Triage the Unexpected: Young Adults See Value in Health Insurance!

KFF AYA Health Insurance Chartby Katie Pausic, Triage Cancer Intern

With the ongoing implementation of the Affordable Care Act, the Kaiser Health Tracking Poll looked to see how young adults, the uninsured, and those with pre-existing medical conditions react towards health care reforms. The poll found  that health insurance is valued among the majority of Americans; with 87% saying that insurance is “very important,” and 88% of Americans reporting that insurance is “something [they] need.”
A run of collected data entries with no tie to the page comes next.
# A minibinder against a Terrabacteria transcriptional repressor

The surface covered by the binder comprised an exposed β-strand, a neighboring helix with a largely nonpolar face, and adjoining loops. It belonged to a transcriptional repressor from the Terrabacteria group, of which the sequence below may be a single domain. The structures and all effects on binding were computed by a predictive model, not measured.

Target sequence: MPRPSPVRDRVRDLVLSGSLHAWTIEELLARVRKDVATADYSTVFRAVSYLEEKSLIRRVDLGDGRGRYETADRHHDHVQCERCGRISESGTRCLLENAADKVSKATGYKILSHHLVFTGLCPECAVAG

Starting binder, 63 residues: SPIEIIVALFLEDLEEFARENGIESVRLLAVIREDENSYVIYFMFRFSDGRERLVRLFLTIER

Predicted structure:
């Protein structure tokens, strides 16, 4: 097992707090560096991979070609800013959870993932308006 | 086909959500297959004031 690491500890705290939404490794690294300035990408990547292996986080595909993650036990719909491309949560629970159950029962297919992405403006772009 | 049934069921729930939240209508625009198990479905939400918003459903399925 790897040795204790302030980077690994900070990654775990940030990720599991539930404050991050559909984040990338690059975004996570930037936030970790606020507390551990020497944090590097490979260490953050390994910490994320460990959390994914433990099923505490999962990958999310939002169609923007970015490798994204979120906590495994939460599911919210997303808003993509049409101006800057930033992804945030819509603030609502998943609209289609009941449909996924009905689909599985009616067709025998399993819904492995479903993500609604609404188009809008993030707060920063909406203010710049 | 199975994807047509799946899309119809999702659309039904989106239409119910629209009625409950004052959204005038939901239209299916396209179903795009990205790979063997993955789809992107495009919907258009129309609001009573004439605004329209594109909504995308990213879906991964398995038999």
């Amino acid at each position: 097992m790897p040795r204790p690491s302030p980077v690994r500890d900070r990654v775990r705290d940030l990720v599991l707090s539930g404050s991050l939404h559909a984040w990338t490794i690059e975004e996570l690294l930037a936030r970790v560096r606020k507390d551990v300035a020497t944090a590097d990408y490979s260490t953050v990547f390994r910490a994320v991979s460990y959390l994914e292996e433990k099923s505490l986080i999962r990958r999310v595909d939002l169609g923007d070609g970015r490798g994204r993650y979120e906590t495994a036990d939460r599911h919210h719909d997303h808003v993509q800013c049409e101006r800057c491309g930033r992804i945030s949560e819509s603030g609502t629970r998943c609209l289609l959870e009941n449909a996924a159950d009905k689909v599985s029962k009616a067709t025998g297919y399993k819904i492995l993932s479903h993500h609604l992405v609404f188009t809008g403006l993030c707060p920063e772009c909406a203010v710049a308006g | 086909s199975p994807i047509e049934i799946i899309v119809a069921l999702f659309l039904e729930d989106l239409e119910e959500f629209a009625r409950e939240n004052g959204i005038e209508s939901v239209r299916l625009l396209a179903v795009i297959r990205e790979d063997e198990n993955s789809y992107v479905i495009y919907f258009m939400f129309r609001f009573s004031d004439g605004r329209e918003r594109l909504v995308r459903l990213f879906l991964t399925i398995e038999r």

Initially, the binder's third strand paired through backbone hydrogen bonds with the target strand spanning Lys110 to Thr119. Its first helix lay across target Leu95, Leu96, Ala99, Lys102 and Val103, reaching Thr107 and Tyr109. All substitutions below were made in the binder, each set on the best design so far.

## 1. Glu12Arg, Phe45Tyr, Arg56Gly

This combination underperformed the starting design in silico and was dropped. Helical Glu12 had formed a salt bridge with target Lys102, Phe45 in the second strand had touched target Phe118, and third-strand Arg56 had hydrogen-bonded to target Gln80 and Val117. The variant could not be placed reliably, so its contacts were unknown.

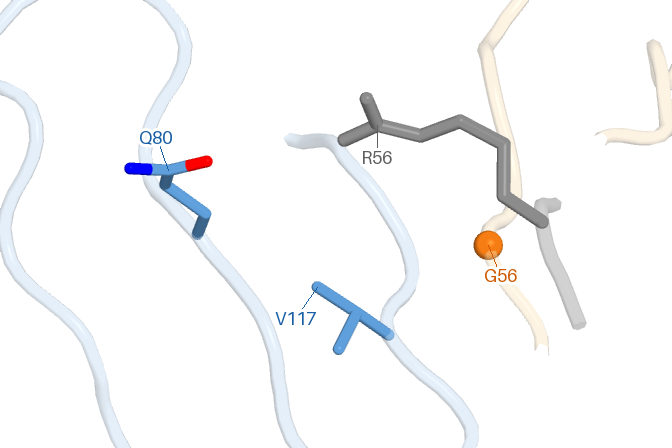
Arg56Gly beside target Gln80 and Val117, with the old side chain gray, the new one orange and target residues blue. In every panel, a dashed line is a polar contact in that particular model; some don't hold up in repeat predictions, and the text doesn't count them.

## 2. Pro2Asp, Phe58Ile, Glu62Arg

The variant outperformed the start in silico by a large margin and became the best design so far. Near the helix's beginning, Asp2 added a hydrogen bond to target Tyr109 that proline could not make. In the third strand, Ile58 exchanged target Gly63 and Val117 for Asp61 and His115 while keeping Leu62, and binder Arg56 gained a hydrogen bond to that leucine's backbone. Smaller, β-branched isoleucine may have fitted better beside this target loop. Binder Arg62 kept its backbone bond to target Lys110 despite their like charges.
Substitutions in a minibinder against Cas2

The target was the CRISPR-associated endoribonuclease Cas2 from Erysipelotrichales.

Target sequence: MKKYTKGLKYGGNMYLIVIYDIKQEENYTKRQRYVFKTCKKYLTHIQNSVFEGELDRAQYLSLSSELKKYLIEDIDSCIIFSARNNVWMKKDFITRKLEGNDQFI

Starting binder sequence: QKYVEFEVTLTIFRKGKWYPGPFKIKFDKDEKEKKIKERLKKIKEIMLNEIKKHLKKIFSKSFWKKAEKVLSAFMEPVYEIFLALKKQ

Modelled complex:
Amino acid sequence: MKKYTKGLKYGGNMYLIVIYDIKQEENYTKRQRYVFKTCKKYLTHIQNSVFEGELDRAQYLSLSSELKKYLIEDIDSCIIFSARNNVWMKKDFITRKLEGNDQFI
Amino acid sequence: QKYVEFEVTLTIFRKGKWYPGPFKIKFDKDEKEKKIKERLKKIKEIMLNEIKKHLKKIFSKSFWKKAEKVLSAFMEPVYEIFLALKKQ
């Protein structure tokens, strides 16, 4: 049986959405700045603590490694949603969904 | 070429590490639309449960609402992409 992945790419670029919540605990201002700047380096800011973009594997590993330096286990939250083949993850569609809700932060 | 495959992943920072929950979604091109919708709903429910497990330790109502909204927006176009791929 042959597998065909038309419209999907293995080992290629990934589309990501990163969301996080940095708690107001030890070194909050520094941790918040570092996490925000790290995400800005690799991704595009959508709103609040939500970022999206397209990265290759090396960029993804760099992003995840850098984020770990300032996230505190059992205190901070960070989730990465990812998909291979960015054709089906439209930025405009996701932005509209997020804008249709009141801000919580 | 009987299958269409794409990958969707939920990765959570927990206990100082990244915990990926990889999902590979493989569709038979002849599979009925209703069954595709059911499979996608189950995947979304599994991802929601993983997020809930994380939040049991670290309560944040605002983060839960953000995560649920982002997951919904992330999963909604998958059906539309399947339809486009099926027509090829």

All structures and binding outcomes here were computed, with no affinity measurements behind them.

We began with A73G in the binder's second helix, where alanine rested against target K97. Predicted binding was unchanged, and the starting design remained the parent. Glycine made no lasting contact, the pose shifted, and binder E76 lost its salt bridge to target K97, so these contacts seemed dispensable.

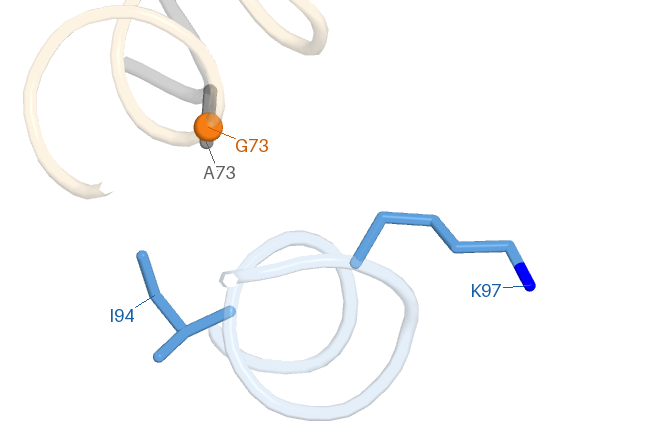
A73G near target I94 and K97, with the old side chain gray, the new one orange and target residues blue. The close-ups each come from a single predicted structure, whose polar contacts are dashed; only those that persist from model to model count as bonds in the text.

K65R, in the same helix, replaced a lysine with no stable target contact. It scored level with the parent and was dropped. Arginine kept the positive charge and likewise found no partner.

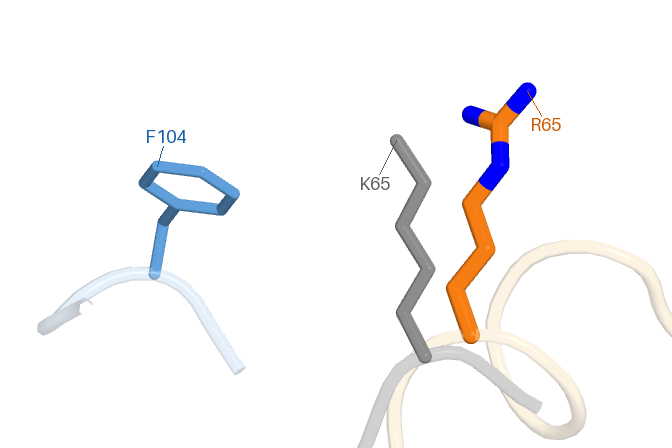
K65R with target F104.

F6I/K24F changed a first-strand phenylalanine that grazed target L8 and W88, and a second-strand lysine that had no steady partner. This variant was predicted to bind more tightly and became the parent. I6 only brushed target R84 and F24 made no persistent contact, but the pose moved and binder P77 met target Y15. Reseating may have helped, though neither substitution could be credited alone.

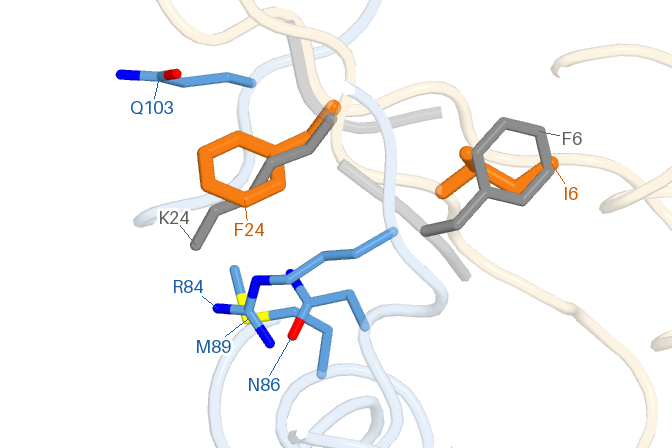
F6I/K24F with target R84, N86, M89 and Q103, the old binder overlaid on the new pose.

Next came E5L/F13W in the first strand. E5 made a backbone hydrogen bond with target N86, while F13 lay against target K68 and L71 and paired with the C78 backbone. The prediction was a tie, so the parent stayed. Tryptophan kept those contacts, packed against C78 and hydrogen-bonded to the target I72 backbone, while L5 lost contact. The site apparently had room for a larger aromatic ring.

A main focus of the ACA is to expand health insurance to more people in the United States, and one specific group that the ACA wants to reach is young adults.  The Kaiser Health Tracking Poll found that more than seven in ten young adults believe that having health insurance is “very important” and feel that it is worth the expense.  This is surprising considering that many believed that young adults would be the most resistant to the ACA.  When it comes to health care, the biggest fear among young adults is that they will not be able to afford their medical bills if they found out they had a serious illness or if they were involved in a serious accident.
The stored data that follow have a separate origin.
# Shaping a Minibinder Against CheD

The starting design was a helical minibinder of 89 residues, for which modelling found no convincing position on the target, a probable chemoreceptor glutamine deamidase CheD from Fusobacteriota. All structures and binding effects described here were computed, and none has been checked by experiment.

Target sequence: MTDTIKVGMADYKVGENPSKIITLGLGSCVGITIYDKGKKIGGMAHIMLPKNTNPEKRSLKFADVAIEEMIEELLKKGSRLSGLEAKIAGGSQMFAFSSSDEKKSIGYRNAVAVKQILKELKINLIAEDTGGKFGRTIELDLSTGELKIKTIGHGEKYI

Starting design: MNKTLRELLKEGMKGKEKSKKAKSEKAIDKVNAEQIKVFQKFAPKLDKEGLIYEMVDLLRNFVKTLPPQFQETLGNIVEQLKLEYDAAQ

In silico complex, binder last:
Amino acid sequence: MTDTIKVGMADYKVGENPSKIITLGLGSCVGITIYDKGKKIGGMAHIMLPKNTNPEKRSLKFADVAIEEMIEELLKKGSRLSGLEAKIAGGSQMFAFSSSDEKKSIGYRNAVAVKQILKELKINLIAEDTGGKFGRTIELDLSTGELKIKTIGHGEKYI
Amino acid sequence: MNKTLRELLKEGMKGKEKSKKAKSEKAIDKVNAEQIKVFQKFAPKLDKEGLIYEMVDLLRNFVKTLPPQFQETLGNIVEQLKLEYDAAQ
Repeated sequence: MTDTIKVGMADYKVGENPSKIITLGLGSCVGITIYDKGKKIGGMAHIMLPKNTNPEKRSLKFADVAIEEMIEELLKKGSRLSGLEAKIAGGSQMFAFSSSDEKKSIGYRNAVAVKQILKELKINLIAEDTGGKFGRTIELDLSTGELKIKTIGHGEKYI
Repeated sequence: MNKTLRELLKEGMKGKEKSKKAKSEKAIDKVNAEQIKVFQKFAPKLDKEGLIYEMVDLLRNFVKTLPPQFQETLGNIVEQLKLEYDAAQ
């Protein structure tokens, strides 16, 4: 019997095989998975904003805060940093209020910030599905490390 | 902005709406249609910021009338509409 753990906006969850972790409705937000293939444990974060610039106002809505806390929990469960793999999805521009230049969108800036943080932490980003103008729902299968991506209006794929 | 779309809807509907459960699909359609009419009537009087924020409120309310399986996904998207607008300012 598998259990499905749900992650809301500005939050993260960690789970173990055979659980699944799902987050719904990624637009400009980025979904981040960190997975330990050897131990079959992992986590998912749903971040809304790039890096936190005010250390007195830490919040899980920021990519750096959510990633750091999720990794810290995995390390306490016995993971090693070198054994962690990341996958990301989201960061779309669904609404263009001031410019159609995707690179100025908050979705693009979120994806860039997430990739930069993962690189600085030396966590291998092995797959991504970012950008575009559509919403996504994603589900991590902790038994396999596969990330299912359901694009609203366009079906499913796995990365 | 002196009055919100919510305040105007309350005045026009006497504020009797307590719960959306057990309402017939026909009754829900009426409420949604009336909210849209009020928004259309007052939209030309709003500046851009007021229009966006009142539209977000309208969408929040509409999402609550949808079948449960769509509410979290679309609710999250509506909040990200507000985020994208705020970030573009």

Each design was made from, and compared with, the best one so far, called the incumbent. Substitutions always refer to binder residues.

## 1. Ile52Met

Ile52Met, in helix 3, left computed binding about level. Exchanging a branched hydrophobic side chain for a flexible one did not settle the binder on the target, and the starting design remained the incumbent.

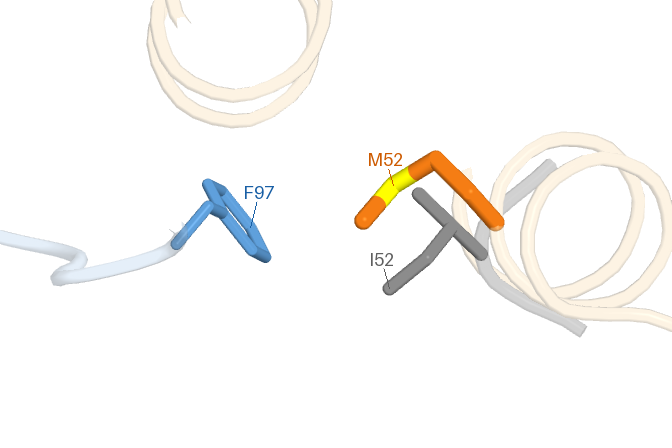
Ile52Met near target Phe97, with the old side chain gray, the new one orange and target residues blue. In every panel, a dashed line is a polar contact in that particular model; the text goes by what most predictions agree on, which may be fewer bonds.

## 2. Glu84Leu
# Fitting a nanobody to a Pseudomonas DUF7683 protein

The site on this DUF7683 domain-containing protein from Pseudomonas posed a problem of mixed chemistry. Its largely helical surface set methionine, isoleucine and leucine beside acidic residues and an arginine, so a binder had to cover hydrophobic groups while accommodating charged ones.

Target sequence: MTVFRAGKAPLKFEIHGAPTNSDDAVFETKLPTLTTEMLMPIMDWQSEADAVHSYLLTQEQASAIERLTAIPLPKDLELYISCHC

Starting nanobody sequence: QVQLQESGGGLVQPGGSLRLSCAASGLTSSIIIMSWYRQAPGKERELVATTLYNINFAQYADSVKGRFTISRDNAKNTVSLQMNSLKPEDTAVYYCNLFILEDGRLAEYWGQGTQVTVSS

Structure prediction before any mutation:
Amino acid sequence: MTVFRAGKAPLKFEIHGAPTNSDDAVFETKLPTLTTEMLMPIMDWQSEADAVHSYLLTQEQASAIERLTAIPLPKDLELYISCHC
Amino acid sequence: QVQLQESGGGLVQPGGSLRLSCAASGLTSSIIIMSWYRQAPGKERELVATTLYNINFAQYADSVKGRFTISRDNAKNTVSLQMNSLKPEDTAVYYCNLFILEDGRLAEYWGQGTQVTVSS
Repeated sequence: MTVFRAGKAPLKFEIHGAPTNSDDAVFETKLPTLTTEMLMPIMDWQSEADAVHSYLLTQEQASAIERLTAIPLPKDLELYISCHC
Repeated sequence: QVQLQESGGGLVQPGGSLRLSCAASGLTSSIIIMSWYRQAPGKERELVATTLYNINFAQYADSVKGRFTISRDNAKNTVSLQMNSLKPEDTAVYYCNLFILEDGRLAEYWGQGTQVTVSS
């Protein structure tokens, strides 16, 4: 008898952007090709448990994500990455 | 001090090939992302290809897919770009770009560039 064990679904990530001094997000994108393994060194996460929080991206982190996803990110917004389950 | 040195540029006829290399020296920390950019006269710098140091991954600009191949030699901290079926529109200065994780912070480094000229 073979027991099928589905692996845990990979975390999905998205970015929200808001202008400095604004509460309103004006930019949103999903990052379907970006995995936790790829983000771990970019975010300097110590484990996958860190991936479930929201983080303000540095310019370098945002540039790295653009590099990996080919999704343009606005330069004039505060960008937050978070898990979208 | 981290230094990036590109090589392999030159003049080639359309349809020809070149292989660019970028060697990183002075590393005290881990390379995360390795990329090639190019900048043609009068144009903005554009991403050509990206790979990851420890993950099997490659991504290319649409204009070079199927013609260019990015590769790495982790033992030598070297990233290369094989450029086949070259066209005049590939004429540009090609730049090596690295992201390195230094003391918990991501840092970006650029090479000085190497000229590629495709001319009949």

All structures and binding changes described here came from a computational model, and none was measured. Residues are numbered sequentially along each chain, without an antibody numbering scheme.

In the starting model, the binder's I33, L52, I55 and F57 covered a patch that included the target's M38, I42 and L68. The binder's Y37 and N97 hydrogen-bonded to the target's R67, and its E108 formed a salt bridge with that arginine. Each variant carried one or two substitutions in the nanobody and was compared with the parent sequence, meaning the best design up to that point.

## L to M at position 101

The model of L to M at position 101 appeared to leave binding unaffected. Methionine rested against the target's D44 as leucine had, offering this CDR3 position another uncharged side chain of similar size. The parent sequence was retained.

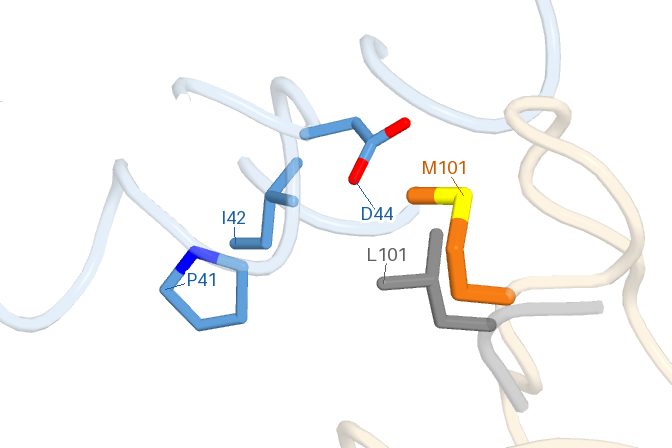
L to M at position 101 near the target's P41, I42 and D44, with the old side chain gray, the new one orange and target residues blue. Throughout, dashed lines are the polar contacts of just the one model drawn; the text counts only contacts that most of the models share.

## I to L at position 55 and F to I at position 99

Another group that this poll focuses on is the uninsured.  Like young adults, the majority of those who are uninsured also believe that it is “very important” to have health insurance. The biggest obstacle that the uninsured come up against when it comes to insurance is the cost to have it.  Four out of ten uninsured individuals said that health insurance is too expensive, and that is why they are not insured.  Also, those who are uninsured are twice as likely to be concerned about not being able to pay for both routine and catastrophic medical bills.

Individuals with pre-existing conditions will also be affected by the ACA in 2014.  Many of those with pre-existing conditions have had trouble obtaining and keeping health insurance, but under the ACA, those with pre-existing conditions cannot be denied coverage.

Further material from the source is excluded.